[Opening PROVIDED RECORDS section]

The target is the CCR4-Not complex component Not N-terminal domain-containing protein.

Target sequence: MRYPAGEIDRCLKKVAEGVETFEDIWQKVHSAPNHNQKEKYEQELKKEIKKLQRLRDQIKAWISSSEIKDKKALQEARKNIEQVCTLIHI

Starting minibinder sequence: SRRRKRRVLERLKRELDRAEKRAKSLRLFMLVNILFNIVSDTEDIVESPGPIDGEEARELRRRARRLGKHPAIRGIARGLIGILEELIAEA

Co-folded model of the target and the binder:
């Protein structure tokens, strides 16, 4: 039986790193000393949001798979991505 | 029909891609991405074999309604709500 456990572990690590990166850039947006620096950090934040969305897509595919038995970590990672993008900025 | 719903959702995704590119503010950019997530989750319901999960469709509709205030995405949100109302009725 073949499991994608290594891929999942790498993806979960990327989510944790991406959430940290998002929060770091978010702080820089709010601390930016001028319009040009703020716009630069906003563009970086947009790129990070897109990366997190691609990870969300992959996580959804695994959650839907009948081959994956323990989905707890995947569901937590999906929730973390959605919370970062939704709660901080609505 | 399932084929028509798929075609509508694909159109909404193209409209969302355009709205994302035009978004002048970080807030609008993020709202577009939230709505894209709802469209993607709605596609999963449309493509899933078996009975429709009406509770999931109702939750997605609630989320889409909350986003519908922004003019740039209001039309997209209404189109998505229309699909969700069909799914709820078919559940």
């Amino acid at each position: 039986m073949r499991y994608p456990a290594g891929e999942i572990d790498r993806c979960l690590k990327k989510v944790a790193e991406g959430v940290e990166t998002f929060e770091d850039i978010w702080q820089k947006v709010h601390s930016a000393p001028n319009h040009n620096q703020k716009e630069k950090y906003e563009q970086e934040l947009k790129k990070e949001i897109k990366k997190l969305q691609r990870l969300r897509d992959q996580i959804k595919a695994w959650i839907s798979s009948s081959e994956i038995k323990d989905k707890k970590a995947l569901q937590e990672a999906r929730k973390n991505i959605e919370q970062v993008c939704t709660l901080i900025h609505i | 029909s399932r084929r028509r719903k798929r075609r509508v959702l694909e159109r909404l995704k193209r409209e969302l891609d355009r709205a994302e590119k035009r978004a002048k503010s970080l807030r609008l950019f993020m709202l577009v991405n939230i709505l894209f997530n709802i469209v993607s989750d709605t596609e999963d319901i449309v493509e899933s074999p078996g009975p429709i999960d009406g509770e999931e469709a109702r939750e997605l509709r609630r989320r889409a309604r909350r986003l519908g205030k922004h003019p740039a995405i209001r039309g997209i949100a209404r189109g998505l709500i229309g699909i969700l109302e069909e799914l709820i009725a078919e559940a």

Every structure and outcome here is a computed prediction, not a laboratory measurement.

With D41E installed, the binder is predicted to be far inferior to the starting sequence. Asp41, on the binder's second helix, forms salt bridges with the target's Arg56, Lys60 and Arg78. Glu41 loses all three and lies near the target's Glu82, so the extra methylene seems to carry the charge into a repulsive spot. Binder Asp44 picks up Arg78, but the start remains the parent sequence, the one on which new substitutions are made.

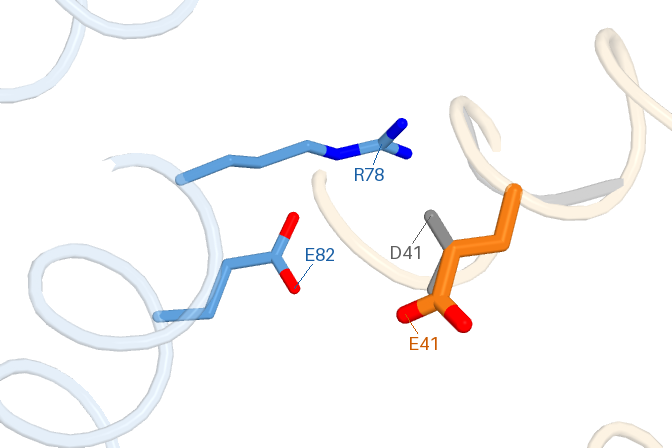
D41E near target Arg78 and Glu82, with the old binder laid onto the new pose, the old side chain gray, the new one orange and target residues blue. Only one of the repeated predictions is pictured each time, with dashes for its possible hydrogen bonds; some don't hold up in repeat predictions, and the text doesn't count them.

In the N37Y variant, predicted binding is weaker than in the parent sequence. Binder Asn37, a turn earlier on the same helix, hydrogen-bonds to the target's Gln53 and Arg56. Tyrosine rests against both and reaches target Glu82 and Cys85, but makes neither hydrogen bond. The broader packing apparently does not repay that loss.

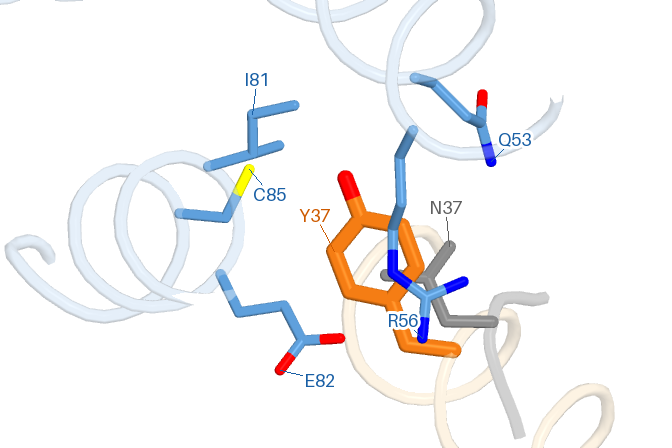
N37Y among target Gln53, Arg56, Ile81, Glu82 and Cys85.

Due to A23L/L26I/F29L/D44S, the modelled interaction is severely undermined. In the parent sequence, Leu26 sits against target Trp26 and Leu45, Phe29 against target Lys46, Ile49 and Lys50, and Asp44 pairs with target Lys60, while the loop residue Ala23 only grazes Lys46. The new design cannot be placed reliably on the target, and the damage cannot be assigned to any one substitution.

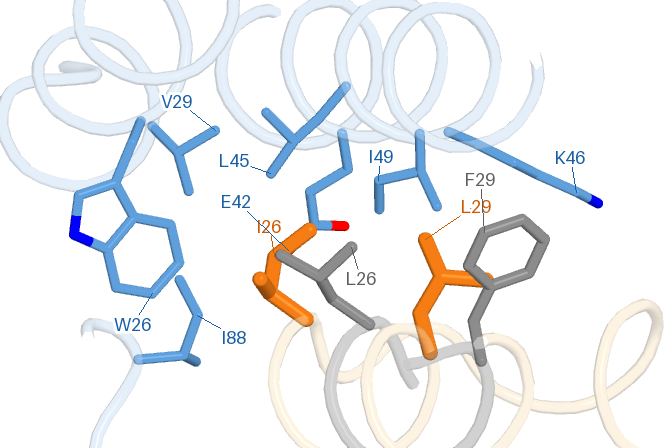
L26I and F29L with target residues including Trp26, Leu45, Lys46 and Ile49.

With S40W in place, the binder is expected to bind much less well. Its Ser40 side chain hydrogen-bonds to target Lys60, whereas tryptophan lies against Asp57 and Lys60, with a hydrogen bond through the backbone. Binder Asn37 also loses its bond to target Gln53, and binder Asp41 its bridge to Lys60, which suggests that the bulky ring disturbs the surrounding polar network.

[Closing PROVIDED RECORDS section]

- _WHAT YOU ARE ASKED TO DO_: Filter the entries down to the lines with the word "residues" in them, and copy those lines.

- _SOLUTION TO THE PROBLEM_:
D41E near target Arg78 and Glu82, with the old binder laid onto the new pose, the old side chain gray, the new one orange and target residues blue. Only one of the repeated predictions is pictured each time, with dashes for its possible hydrogen bonds; some don't hold up in repeat predictions, and the text doesn't count them.
L26I and F29L with target residues including Trp26, Leu45, Lys46 and Ile49.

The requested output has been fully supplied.